Скорей - в страну обетованную! Губы Мириам вновь сложились в горькую улыбку. Она знала, что все это случится. Но тоже никуда не уехала. Зная, чего следует ждать, она в душе не верила в это: не было у нее той убежденности, которая побуждает к действию. Она вообще считала, что всякое предвидение зиждется на шаткой основе: то-то и то-то случилось там-то и там-то - значит, то же самое должно теперь непременно случиться здесь. В душе жила смутная надежда: может, именно потому, что все случилось там-то и там-то, может, именно потому уже не случится здесь...
Но это случилось. Случилось одиннадцать дней назад. И все, или почти все, сразу узнали об этом. Весть переползала из дома в дом, приходили усталые, измученные бессонницей люди с оловянным взглядом, приходили в чужие дома и наставляли хозяев; их глухие голоса и мрачные взгляды подтверждали: началось. Началось и здесь тоже. Преследования евреев в Норвегии стали фактом, в Норвегии, маленькой разоренной стране, не желавшей верить, что одно неизбежно влечет за собой другое, что логика беспощадна, как математический ряд. Измученные бессонницей люди рассказывали: удалось вывезти еврейский детский дом - отважная женщина-врач приехала за детьми на автомобиле и постепенно перевезла всех. Рассказывали, что уже начались погромы и грабежи; в квартирах верующих евреев погромщики ломали утварь, уничтожали предметы ритуала, ненавистные и недоступные пониманию невежественных верзил в мундирах; рассказывали про супругов, разлученных и порознь отправленных...
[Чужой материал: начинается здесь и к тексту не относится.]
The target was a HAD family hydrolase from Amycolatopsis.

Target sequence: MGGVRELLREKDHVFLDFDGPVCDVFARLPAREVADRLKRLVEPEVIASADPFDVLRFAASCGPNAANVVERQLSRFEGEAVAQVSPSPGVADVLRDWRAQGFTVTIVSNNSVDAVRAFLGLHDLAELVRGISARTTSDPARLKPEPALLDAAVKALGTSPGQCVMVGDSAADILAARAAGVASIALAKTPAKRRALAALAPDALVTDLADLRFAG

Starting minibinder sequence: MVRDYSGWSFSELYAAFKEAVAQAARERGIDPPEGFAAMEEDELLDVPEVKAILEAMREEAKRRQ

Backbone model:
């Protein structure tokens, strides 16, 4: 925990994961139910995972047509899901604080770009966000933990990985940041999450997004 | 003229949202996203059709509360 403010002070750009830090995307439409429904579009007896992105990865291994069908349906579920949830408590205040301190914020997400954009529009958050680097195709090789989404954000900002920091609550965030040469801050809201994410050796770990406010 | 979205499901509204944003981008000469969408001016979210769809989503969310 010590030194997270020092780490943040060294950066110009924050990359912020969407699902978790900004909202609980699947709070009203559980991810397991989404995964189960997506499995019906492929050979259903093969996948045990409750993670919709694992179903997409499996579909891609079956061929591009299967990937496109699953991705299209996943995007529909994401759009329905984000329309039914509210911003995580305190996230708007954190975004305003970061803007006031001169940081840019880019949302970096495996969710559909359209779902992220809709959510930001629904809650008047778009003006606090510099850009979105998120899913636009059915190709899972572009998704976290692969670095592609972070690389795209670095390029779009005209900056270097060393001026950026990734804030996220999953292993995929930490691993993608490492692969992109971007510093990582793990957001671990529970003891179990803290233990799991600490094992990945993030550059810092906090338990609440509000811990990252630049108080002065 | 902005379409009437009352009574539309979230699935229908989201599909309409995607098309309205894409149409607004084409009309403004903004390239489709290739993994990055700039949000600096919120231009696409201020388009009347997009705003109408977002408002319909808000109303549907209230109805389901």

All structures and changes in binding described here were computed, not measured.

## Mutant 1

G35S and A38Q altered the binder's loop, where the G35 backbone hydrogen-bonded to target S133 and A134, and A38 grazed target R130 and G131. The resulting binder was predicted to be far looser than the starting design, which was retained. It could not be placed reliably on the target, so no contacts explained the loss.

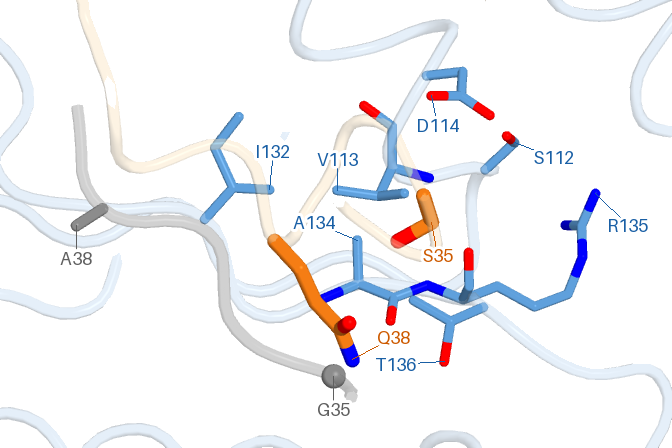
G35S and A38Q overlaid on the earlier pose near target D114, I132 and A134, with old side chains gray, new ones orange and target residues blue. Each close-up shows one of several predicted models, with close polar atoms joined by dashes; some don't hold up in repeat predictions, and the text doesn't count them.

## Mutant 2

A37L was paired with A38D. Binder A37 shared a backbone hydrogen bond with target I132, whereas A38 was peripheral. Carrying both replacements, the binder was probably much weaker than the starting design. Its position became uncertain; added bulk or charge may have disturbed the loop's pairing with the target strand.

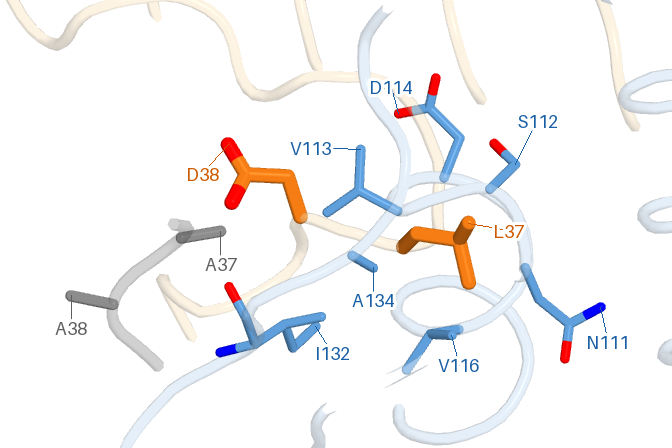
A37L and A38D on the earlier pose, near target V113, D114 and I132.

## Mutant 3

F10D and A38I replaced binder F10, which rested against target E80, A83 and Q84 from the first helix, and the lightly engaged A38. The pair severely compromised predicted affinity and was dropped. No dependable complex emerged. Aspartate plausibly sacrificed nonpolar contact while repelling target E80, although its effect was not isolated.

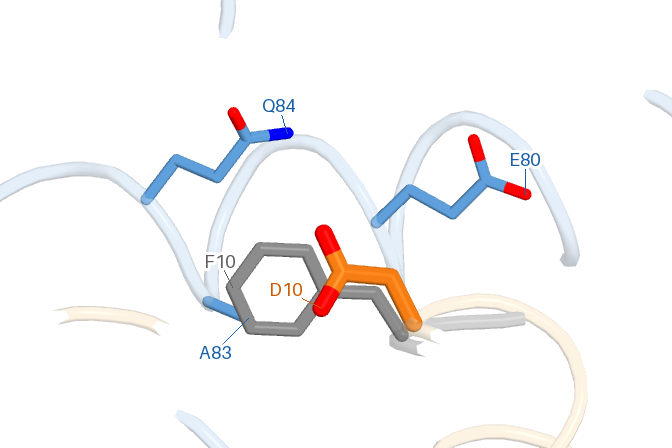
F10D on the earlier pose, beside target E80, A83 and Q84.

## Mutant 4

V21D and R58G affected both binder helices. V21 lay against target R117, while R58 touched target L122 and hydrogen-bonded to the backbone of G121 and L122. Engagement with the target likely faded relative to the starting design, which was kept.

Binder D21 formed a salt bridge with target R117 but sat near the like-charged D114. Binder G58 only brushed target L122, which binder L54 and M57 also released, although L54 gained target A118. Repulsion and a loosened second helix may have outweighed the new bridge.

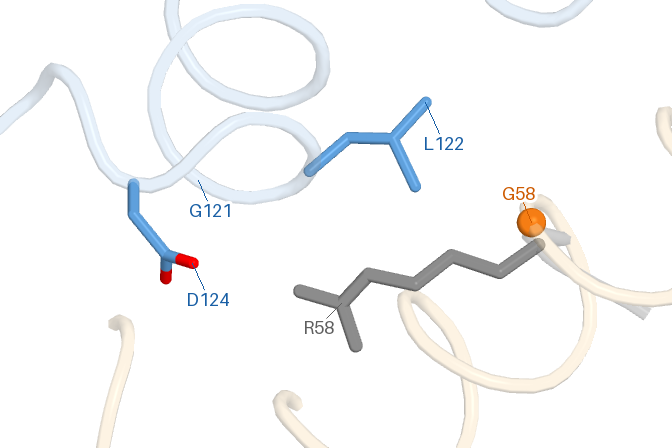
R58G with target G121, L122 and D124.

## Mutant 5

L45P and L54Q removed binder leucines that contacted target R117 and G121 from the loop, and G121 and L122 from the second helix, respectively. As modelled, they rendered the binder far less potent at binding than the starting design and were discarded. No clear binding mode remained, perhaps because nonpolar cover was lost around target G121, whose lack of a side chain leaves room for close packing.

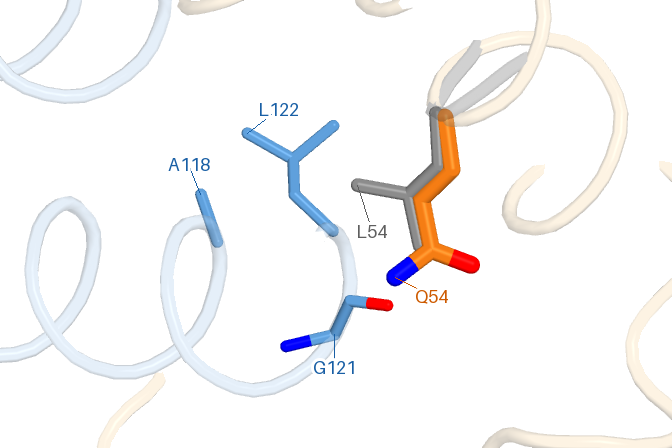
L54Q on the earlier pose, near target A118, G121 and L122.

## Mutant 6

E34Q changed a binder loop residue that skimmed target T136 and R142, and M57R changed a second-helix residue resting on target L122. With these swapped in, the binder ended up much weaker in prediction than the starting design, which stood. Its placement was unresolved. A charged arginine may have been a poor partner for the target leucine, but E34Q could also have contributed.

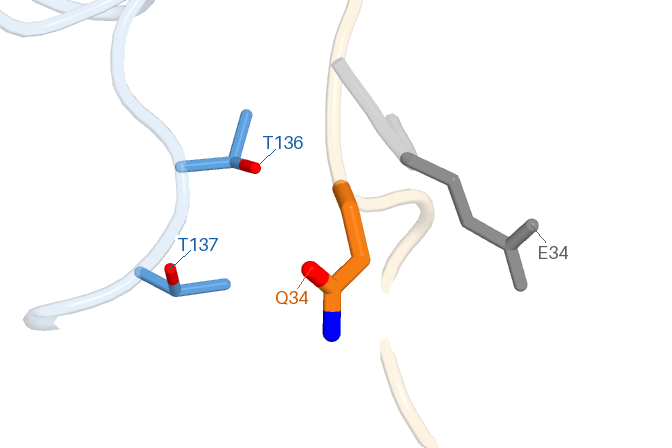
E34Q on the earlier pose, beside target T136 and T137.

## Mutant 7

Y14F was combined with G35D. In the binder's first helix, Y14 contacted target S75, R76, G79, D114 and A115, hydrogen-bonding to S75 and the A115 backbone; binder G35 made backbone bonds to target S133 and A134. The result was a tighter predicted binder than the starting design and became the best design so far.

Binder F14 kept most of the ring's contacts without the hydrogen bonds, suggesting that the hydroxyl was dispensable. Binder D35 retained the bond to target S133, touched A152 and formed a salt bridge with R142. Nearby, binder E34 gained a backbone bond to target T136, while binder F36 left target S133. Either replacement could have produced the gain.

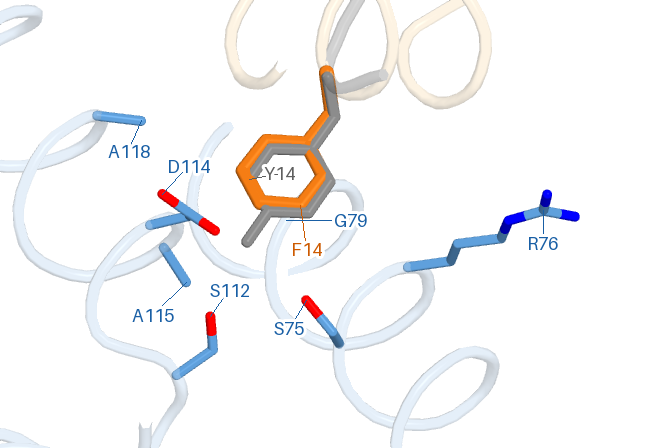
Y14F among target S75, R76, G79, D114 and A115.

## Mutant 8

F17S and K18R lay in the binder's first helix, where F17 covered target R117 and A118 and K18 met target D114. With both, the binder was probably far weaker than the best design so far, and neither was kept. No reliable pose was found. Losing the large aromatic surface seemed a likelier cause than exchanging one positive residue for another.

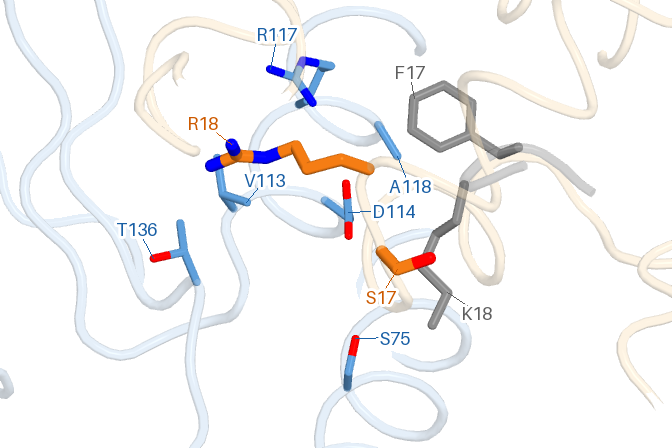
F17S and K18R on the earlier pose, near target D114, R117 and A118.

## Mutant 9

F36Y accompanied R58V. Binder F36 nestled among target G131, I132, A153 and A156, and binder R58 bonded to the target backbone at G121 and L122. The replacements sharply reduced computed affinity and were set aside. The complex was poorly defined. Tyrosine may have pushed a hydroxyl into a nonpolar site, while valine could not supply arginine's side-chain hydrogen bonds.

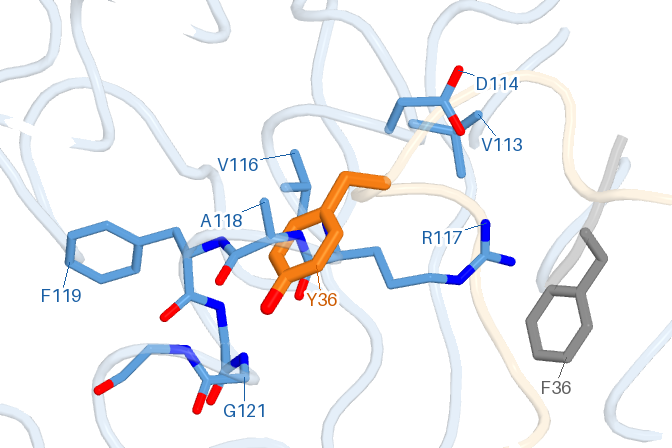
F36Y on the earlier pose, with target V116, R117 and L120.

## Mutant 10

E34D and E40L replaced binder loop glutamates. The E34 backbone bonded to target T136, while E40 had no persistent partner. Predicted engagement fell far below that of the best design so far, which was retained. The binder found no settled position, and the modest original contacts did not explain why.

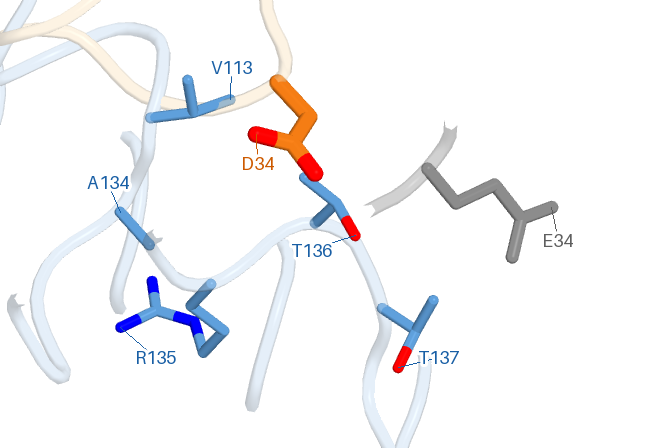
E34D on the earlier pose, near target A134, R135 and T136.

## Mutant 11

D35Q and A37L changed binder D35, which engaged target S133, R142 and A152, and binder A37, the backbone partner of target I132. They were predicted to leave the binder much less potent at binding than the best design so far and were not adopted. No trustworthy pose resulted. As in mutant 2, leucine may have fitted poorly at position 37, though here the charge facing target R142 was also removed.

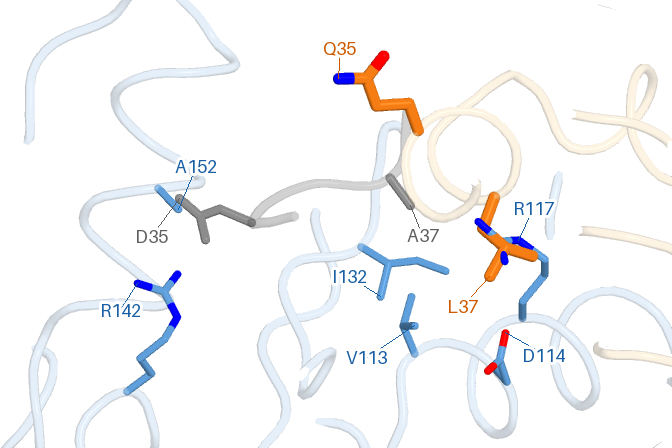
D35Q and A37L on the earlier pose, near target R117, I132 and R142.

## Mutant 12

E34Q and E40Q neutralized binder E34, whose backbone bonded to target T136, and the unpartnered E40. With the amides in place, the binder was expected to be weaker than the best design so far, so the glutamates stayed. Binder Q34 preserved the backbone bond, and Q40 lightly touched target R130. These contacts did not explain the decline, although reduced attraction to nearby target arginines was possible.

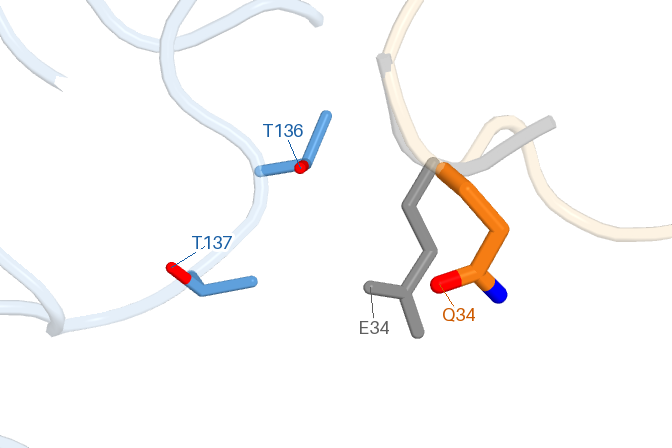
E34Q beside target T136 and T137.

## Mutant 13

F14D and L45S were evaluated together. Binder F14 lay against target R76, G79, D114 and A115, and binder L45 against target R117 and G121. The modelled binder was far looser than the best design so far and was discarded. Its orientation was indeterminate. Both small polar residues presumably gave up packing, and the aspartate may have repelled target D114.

Мириам поежилась на утреннем холоде. Слово это... Оно вобрало в себя все - все, что знаешь, но чему отказываешься верить, о чем догадываешься и рисуешь себе в мыслях, но страшишься признать. Безжалостные географические названия будто вмерзли в мозг: злобное смертоносное Берген-Бельзен, Освенцим с его дьявольским присвистом и ватное Маутхаузен, от слов этих пересыхает горло, и в нем першит от страха. И это глумливое слово: "отправили". Отправили, будто сверток, будто хлам, утративший всякую ценность в этом мире несчетных могил. Она, Мириам Стайн, скрипачка с европейским именем, сейчас втайне дрожала от стыда: ведь она не хотела верить тому, что хорошо знала. И еще она стыдилась мысли, что она сама и, может, трое-четверо других беженцев уже давно достигли бы желанной границы, без ночевки в обледеневшей хижине, не доведись им волочить за собой всех этих стариков и калек - людей, сгубивших свое здоровье тем, что вечно цеплялись за насиженные места, за жалкий свой скарб.
Неужто страх за собственную жизнь должен непременно ущемлять естественную человечность, подавлять чувство общности и сострадания?..
Все собрались теперь на площадке перед хижиной.
Было еще темно, но с востока, куда они держали путь, между стволами пробивался робкий свет. Символический свет... Ни разу за много лет Мириам не думала о том, что она еврейка, ни разу с тех пор, как не стало ее родного дома со всем его ритуалом, который соблюдали ее отец и братья... Но насколько искренней и глубокой была их вера? Этого она никогда не узнает. Все они уже умерли. Ее брат, живший в Париже. И прелестный Жак, сынишка его... Она теперь одна на всем белом свете. Когда-то она любила, но это давно прошло. Она выжгла в себе все, что не вело от одной сцены к другой, от одного концертного зала к другому, ко всем этим залам, где гасили свет, где сидели люди, над которыми она властвовала с помощью смычка - волшебного продолжения ее правой руки, тогда как левая рука легко и крепко держала скрипку, ставшую истинным продолжением ее души в мире, лишенном каких бы то ни было прочных ценностей, кроме музыки.